DATA SUPPLIED section start

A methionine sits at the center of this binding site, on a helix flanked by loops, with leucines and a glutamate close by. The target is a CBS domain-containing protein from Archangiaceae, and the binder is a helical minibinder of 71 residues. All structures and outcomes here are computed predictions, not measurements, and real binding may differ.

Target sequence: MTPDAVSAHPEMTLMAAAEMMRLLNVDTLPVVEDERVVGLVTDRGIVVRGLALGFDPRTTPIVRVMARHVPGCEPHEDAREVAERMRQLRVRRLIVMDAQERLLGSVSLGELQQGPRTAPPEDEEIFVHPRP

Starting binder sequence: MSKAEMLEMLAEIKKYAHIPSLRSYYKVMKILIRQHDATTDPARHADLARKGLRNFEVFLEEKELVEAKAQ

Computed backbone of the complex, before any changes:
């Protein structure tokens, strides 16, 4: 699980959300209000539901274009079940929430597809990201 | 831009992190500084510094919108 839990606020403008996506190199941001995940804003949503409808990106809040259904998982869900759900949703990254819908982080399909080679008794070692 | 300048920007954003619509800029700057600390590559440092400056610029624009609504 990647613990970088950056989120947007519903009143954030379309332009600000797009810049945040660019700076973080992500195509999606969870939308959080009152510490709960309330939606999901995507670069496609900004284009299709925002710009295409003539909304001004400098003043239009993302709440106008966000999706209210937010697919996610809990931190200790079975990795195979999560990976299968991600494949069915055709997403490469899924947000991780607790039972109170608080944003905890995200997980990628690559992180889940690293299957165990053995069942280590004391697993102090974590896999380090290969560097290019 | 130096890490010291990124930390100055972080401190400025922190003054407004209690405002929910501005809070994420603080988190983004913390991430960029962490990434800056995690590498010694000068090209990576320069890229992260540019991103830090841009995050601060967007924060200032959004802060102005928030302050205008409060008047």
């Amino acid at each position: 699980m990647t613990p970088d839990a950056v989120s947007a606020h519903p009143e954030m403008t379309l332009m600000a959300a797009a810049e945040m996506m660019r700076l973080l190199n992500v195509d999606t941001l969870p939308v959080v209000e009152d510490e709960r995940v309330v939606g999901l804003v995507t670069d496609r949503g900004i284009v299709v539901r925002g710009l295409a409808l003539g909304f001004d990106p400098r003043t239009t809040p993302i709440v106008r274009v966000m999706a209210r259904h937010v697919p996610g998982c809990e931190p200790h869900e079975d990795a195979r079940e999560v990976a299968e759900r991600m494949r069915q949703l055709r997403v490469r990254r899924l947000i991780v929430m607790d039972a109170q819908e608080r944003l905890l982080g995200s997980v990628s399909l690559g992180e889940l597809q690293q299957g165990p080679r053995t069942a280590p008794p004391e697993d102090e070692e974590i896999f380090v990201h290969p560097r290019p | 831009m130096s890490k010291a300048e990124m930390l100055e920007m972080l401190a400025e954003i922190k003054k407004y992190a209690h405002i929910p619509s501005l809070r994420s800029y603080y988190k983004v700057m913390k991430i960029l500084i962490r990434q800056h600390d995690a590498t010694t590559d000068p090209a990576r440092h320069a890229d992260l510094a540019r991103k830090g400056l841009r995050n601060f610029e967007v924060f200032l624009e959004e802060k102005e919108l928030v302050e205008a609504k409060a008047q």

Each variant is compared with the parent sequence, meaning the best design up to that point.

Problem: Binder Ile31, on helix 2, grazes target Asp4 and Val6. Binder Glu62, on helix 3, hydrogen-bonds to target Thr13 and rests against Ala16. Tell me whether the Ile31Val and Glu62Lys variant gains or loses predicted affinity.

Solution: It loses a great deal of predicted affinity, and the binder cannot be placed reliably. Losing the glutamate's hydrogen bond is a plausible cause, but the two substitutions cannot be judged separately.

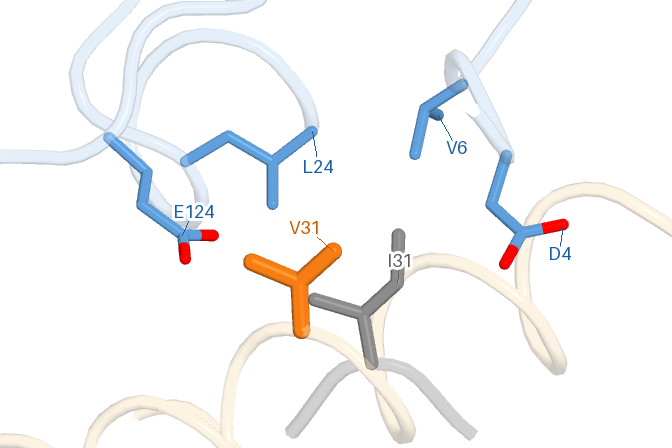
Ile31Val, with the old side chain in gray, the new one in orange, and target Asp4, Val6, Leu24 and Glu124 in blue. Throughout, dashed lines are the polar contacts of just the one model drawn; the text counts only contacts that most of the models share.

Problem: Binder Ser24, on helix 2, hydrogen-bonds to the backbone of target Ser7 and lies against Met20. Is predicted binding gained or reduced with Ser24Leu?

DATA SUPPLIED section end
DATA SUPPLIED section start

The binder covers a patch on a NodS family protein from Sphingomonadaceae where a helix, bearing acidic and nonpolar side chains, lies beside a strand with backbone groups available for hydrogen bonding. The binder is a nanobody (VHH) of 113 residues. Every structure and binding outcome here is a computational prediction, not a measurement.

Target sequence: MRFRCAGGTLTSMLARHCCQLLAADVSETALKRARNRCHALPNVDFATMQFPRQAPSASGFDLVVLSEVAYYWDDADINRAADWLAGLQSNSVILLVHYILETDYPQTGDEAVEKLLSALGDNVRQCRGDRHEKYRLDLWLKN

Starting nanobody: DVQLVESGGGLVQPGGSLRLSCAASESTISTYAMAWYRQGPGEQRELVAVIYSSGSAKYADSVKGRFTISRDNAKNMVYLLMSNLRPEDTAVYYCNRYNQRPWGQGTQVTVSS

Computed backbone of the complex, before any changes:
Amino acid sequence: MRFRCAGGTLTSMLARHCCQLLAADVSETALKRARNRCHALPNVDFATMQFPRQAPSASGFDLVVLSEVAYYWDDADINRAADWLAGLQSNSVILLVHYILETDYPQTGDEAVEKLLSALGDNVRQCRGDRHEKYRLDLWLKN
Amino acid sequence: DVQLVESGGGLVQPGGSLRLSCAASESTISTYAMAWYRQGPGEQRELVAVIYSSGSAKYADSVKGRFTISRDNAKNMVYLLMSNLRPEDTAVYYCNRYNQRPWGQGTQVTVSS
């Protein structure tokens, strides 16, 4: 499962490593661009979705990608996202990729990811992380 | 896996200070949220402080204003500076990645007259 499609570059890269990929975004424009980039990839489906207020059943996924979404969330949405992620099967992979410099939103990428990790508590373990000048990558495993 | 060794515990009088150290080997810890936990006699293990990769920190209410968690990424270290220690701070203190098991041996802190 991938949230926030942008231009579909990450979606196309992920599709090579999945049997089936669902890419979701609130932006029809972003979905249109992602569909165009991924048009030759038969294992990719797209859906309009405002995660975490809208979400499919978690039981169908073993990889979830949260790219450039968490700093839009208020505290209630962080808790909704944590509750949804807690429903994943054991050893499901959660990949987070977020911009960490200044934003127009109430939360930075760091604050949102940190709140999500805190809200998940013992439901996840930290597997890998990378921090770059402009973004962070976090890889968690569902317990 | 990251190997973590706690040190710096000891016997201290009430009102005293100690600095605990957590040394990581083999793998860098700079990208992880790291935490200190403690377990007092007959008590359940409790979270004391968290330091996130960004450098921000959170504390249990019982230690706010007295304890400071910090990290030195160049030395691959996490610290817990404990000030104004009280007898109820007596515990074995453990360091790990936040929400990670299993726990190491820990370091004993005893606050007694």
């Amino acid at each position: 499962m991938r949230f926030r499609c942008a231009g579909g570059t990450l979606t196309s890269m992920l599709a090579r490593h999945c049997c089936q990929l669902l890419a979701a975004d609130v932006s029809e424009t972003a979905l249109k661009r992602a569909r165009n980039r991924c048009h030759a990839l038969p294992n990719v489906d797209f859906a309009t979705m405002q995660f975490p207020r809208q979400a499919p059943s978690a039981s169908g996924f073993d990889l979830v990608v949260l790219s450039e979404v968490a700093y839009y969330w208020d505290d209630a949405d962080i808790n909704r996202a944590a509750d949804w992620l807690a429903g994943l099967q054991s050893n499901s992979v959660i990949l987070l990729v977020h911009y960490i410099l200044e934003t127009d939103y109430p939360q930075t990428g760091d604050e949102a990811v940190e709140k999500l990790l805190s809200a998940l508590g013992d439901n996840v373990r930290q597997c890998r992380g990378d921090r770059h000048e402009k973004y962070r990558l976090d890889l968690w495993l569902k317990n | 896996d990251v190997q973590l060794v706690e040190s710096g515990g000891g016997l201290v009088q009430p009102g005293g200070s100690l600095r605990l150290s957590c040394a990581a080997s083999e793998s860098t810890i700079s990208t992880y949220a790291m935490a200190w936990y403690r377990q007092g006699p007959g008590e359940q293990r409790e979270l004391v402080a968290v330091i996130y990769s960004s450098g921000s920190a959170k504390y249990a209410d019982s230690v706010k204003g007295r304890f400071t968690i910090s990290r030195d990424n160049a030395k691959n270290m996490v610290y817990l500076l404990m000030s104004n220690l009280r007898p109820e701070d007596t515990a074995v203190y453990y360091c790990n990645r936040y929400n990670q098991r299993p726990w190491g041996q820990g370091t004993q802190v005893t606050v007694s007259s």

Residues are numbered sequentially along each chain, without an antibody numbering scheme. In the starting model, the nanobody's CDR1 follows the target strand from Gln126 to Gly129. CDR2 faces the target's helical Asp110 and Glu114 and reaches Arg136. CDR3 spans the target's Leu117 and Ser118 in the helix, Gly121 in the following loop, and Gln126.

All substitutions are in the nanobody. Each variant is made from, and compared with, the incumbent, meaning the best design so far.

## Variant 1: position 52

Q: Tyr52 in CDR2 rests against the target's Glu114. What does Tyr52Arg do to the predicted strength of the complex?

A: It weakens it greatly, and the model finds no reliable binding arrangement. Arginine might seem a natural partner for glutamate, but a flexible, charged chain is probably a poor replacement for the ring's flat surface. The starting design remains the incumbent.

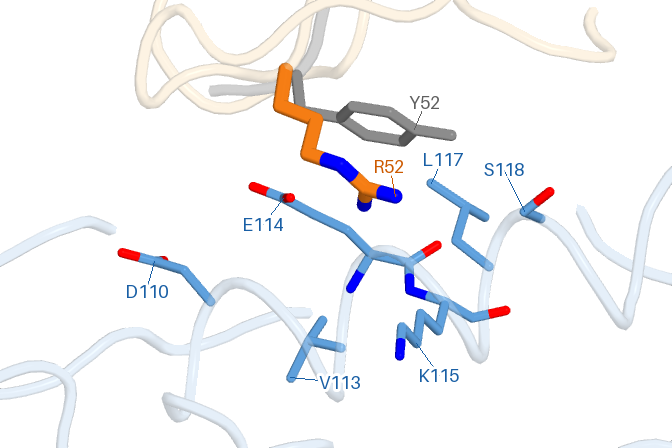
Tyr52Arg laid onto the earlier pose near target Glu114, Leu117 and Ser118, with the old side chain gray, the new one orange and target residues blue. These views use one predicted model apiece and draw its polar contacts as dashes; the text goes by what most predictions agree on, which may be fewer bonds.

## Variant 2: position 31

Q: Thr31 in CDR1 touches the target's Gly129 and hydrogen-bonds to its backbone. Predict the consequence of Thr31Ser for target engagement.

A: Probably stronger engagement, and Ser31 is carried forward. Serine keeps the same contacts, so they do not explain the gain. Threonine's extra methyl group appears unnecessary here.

DATA SUPPLIED section end

→ **PROBLEM REQUIREMENTS**: Everything above from the line containing "Tyr52Arg laid onto" down to the line containing "A: Probably stronger" should be copied exactly, both end lines included, and nothing else.

→ **REPLY**:
Tyr52Arg laid onto the earlier pose near target Glu114, Leu117 and Ser118, with the old side chain gray, the new one orange and target residues blue. These views use one predicted model apiece and draw its polar contacts as dashes; the text goes by what most predictions agree on, which may be fewer bonds.

## Variant 2: position 31

Q: Thr31 in CDR1 touches the target's Gly129 and hydrogen-bonds to its backbone. Predict the consequence of Thr31Ser for target engagement.

A: Probably stronger engagement, and Ser31 is carried forward. Serine keeps the same contacts, so they do not explain the gain. Threonine's extra methyl group appears unnecessary here.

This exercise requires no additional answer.